那县尉一听要重审此案,只道新相公要寻他的差错,好大的不愿意,悻悻去了。
过了半晌,众人三三两两地来到后衙,聚在一起窃窃私语。
黄若遣退县尉,问道:“任氏的尸身是谁验的?”
一老一小两个忤作跪下来。
老仵作回话道:“草民姓卫,这是我没出师的徒弟小六,尸身乃是小人师徒验的。”
黄若道:“可有什么异常之处?”
卫忤作道:“小人验明任氏断颈而死,已经下葬了。
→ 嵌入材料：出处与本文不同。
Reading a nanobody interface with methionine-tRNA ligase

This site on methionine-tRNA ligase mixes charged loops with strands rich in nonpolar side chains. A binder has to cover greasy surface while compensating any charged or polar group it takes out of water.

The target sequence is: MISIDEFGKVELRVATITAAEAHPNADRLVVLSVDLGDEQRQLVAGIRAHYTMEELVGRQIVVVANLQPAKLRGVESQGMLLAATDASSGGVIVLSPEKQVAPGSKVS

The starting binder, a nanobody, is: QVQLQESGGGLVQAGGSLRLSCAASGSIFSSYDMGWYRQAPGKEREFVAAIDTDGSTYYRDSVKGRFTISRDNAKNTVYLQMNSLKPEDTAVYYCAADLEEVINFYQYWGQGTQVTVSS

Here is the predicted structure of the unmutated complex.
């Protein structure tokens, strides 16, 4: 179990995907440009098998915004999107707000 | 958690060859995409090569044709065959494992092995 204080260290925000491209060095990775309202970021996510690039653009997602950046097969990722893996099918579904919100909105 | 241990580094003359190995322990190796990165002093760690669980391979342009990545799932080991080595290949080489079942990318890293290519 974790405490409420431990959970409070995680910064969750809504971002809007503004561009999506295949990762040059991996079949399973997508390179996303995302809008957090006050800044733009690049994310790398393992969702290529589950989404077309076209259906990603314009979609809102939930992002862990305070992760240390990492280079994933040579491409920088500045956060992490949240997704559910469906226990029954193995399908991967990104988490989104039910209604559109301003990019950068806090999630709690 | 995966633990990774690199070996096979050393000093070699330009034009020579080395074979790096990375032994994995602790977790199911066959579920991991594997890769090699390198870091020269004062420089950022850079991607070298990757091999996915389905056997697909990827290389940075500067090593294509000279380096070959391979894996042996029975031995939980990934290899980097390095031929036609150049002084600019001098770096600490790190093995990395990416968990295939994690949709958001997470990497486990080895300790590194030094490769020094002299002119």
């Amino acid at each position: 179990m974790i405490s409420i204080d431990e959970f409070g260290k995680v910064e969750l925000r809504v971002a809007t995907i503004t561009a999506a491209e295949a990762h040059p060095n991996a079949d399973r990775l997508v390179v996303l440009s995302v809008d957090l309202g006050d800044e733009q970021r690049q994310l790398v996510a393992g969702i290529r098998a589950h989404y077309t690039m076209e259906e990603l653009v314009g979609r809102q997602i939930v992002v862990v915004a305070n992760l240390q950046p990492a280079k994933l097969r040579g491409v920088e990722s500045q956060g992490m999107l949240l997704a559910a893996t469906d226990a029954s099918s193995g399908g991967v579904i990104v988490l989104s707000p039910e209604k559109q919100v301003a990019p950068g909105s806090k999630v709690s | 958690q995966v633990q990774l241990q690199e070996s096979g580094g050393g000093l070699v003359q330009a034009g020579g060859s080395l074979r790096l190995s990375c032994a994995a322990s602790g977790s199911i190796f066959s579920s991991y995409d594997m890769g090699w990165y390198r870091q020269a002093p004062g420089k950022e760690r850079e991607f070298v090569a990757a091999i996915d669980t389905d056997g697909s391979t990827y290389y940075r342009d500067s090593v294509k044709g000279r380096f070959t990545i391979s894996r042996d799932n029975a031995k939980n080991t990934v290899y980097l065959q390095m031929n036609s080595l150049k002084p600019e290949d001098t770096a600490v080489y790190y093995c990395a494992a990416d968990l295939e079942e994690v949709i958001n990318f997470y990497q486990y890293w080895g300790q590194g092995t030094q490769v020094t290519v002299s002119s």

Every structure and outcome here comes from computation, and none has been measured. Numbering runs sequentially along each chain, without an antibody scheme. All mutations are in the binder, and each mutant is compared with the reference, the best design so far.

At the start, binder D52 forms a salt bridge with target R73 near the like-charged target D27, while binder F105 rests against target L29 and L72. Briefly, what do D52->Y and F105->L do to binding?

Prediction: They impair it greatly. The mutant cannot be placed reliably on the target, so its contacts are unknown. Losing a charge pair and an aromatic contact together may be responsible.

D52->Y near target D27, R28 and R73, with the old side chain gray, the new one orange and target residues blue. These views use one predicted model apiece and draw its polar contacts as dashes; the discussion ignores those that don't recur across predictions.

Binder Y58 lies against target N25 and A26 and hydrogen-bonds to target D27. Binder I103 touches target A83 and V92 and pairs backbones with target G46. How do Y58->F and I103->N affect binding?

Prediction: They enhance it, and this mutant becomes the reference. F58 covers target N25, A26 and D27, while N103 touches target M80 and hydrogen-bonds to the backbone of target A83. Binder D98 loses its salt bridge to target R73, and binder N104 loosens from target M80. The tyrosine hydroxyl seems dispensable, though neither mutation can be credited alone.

”
黄若又询问一众邻人,案发前后有何怪异。
一人道:“那日里朱府的管家拉了一车柴送来,说是要任氏取暖用。可任氏不收,争执了半晌,后来朱管家只好又推了回去。”
另一人道:“那天我也看到了,朱府奴仆成群,倒派了那胖管家朱来福亲自挑柴上门,这不是怪事么?要知这朱来福平日里,威风可大得紧咯!
马老实道:“这就对啦,任氏就是这朱来福受了他主子的指使杀的。”
前一人道:“不对。任氏连大门都没让朱来福进,想是任秀才不在家,怕别人瞧了说闲话。朱来福把柴垛堵在门口,一直站在外面嚷嚷,那是大家都瞧见了的。”
另一人道:“你说没来由的,朱来福凭啥对任氏嘘寒问暖的?还专门挑任秀才不在家的时候?莫非他们两个……”
伸出两根食指,往一块儿碰了碰。
前一人道:“人都过去了,你可别捕风捉影,污了妇道人家的清白。”
众说纷纭中,忽听院子里“嘭”的一声,墙头上似是跳下个人来。
接着脚步声响,有人跑到门口,探头向屋中一张,见里面人多,又飞快地缩了回去。
米入斗冲了出去,抓着那人后领,拎了进来,却是个年轻的后生。
那后生扑在地上,磕头道:“小人韩三娃,求大老爷救命!”
黄若问道:“谁要杀你啊?”
韩三娃道:“小人是个木匠,方才朱来福叫我去朱府修两把椅子。才一进门,便被他们捆了关在柴房里,说是要等夜深人静的时候把我杀了。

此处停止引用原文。